Pereira Andreia, Mendonca Maria Isabel, Sousa Ana Célia, Borges Sofia, Freitas Sónia, Henriques Eva, Rodrigues Mariana, Freitas Ana Isabel, Guerra Graça, Ornelas Ilídio, Pereira Décio, Brehm António, Palma Dos Reis Roberto
Research Unit and Cardiology Department, Funchal Hospital Center, Avenida Luís de Camões, Funchal, Portugal.
Faculdade de Ciências Médicas, Universidade Nova de Lisboa, Campo dos Mártires da Pátria, Lisboa, Portugal.
Int J Clin Pract. 2017 Jun;71(6). doi: 10.1111/ijcp.12956. Epub 2017 May 15.
Several genetic risk scores (GRS) have been associated with cardiovascular disease; their role, however, in survival from proven coronary artery disease (CAD) have yielded conflicting results.

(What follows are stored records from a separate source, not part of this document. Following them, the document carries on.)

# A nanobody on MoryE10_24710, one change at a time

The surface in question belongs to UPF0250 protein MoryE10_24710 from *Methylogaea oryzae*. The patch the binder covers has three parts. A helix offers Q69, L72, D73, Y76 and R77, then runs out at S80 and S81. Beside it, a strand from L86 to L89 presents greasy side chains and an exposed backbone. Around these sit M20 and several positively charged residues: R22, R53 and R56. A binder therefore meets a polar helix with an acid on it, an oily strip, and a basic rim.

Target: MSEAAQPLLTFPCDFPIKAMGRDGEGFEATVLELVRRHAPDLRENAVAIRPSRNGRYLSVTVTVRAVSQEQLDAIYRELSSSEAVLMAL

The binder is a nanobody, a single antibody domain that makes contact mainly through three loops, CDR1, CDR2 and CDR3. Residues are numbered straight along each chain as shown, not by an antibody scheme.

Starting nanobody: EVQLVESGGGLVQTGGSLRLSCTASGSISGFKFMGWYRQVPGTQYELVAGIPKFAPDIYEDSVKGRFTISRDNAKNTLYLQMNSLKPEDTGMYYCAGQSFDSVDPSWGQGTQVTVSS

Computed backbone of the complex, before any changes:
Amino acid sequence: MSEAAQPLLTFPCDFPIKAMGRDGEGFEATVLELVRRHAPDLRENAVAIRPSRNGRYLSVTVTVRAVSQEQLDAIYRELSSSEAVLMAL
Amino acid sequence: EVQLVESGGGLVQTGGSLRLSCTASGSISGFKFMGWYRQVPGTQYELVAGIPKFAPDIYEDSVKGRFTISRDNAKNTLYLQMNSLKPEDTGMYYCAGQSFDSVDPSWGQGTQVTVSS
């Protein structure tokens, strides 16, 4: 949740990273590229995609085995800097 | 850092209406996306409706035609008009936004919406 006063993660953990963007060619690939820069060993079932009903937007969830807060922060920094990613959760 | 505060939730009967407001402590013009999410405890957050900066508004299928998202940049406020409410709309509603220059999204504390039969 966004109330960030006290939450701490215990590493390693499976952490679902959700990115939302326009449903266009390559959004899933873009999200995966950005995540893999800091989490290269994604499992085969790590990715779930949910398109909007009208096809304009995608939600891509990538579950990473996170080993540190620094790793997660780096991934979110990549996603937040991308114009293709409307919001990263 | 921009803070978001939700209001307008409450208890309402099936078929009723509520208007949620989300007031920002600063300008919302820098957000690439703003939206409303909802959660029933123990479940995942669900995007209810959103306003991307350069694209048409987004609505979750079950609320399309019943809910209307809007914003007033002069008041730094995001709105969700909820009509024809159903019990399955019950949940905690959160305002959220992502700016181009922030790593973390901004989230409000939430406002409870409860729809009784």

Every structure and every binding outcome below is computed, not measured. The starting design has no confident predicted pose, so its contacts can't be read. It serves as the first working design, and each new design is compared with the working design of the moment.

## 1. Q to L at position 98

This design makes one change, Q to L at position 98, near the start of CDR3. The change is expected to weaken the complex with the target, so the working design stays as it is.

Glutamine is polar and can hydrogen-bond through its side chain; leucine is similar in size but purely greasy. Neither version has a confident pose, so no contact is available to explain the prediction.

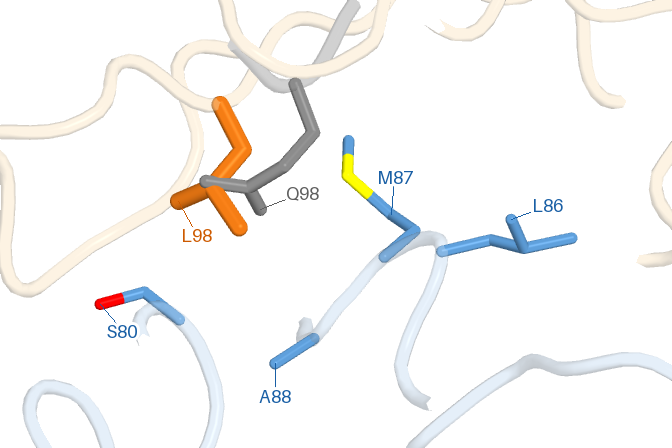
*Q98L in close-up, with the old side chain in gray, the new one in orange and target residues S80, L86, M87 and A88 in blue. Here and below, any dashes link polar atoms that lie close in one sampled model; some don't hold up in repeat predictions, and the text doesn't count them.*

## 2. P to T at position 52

The objective of this study was to evaluate long-term cardiovascular mortality according to the genetic risk score in a Southern European population with CAD.
A cohort of 1464 CAD patients with angiographic proven CAD were followed up prospectively for up to 58.3 (interquartile range: 25.8-88.1) months. Genotyping of 32 single-nucleotide polymorphisms previously associated with CAD was performed using oligonucleotides probes marked with fluorescence for each allele. GRS was constructed according to the additive model assuming codominance and categorised using the median (=26). Cox Regression analysis was performed to determine independent multivariate predictors of cardiovascular mortality. Kaplan-Meier survival curves compared high vs low GRS using log-rank test. C-index was done for our population, as a measure of discrimination in survival analysis model.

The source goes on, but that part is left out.